As for Kaliňák’s claim that the witnesses from Moldava are lying, Kriglerová said it is very difficult to determine this because no one has heard their testimony.

“This is in fact part of the whole problem; that this investigation was taking part only from the point of view of the police inspection, which is subordinate to the Interior Ministry, and is thus not an independent institution,” Kriglerová told The Slovak Spectator, adding that first the witnesses would have to be properly heard.

Oravec agreed that it is very difficult to assess claims and counter-claims, but adds that the courts and other bodies have to sensitively evaluate all the evidence and warns against automatically assuming that the police are always right.

“I was very surprised by the response of Kaliňák, because it is incompatible with the concept of modern police, which is here for the citizens and should protect them and should be subject to a high level of public control,” Oravec said.

What does the proxy say?

Government Proxy for Roma Communities Peter Pollák said that his office first responded to the police raid in Moldava by filing a complaint with the prosecutor’s office to have the event investigated and providing all the information available about the course of the action.

“We came up with proposals for steps to prevent similar situations in the future, including the introduction of camera recordings during such actions,” Pollák told The Slovak Spectator, adding that he is glad that the prosecution decided to proceed based on the proxy’s complaint.

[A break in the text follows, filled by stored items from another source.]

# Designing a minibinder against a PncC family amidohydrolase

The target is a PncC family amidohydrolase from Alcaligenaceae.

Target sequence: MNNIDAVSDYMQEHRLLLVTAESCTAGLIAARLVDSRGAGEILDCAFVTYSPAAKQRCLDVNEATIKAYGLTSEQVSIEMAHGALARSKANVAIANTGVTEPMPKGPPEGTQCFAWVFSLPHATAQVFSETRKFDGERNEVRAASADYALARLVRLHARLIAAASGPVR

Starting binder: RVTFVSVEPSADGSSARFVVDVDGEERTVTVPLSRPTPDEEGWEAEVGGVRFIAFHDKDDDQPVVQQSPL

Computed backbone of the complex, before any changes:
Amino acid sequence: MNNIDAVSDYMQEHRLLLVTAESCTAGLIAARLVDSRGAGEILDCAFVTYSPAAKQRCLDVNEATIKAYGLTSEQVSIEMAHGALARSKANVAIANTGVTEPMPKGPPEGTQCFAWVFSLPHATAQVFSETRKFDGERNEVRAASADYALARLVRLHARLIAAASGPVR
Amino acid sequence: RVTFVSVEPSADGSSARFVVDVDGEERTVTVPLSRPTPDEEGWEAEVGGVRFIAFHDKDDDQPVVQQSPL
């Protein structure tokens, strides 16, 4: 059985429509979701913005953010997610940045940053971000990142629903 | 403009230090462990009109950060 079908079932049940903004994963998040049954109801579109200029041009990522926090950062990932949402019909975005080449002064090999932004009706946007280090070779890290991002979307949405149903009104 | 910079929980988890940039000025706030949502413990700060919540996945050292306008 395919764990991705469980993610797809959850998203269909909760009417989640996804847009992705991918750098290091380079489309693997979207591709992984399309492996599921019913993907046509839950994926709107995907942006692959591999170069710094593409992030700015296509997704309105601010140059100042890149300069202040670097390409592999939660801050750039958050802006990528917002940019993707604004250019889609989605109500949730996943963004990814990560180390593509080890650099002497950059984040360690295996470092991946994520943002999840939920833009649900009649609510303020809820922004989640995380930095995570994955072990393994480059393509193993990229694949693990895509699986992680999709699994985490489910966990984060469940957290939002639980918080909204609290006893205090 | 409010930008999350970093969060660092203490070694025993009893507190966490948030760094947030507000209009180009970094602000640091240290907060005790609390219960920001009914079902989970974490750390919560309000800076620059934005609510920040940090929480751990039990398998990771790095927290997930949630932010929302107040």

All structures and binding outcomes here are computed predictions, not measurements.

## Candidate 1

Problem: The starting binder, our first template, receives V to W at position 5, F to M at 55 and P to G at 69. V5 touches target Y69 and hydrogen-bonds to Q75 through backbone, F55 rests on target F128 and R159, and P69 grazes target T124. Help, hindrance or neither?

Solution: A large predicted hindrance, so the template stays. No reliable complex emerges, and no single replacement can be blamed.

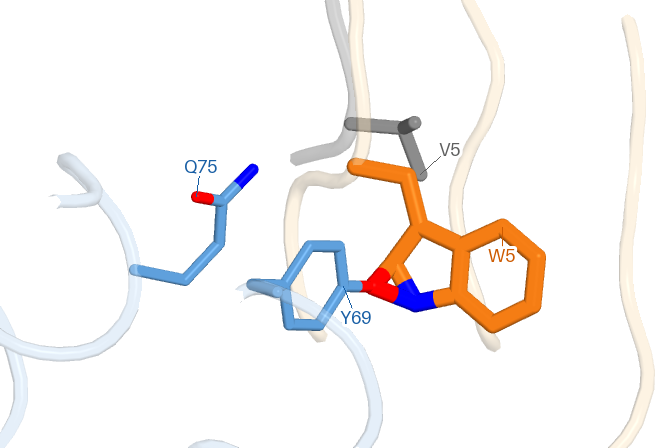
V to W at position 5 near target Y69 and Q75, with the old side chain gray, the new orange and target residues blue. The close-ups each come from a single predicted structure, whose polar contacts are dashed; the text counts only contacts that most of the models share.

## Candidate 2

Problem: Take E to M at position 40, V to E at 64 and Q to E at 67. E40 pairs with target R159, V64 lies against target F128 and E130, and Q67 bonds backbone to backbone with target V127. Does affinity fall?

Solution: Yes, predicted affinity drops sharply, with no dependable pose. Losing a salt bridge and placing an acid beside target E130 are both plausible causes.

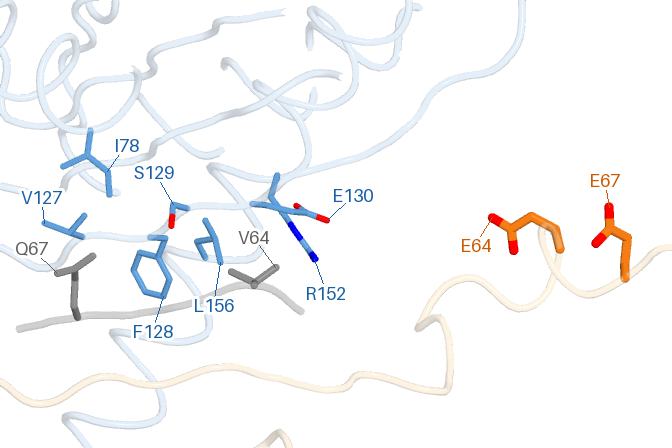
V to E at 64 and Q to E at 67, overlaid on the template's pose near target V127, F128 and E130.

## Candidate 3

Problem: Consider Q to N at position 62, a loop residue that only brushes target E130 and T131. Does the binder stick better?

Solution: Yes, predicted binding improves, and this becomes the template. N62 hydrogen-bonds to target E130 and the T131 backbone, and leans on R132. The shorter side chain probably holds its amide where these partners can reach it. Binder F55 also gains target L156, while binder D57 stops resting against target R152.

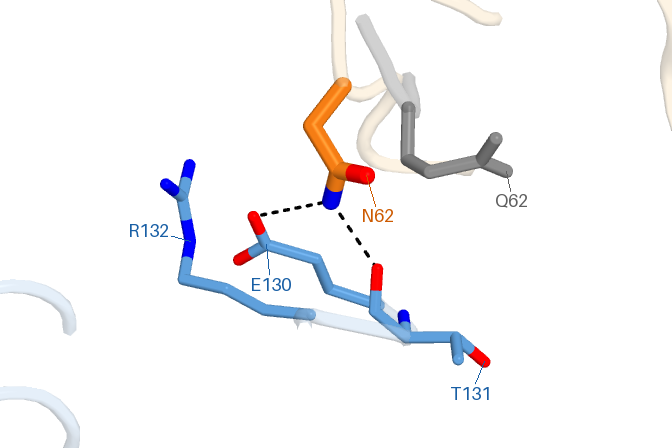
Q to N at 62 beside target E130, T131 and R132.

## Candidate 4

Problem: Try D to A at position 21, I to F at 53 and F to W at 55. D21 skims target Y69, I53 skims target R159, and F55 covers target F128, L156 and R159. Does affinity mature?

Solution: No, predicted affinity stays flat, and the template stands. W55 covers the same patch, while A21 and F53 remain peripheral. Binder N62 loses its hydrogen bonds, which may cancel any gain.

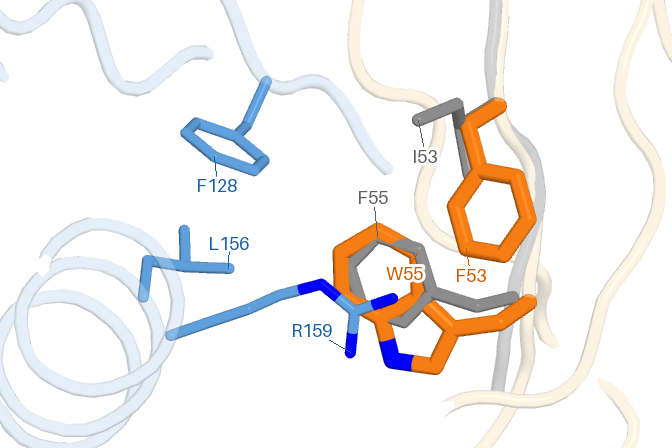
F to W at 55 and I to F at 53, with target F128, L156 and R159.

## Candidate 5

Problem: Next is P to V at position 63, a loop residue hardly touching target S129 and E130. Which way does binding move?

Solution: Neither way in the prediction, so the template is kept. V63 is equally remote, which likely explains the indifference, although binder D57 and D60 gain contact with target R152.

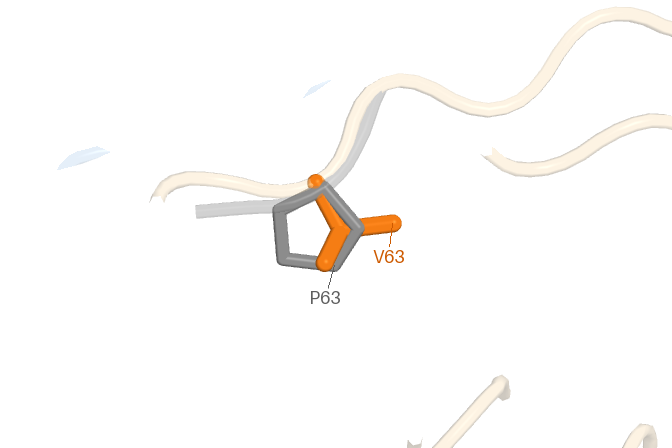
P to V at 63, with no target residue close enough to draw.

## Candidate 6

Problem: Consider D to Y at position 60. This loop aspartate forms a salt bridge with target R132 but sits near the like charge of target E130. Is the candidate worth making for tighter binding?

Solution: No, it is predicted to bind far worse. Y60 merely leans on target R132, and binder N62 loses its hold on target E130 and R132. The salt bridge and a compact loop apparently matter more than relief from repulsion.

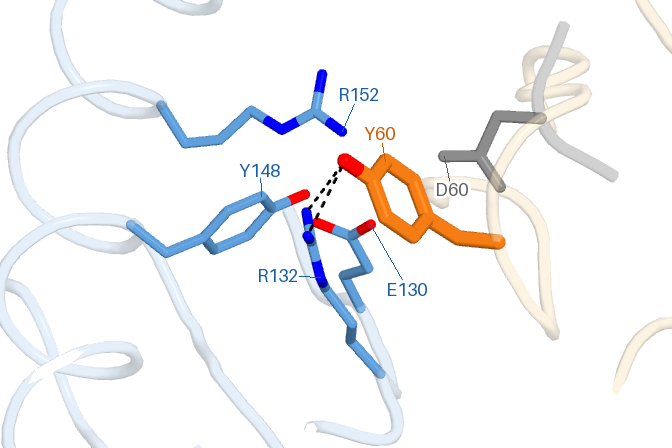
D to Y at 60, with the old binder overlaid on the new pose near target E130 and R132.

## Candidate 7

As to the question of whether his office would support Dubovcová’s efforts to have the report discussed, Pollák responded that his office will certainly support all steps that will contribute to improving the work of the police with marginalised communities, adding that “it certainly would do no harm if the cabinet hears the proposals tabled by the ombudswoman”.

“What happened at the cabinet was not very fortunate and it certainly has not contributed to clarifying the circumstances of the raid in Moldava,” Pollák told The Slovak Spectator.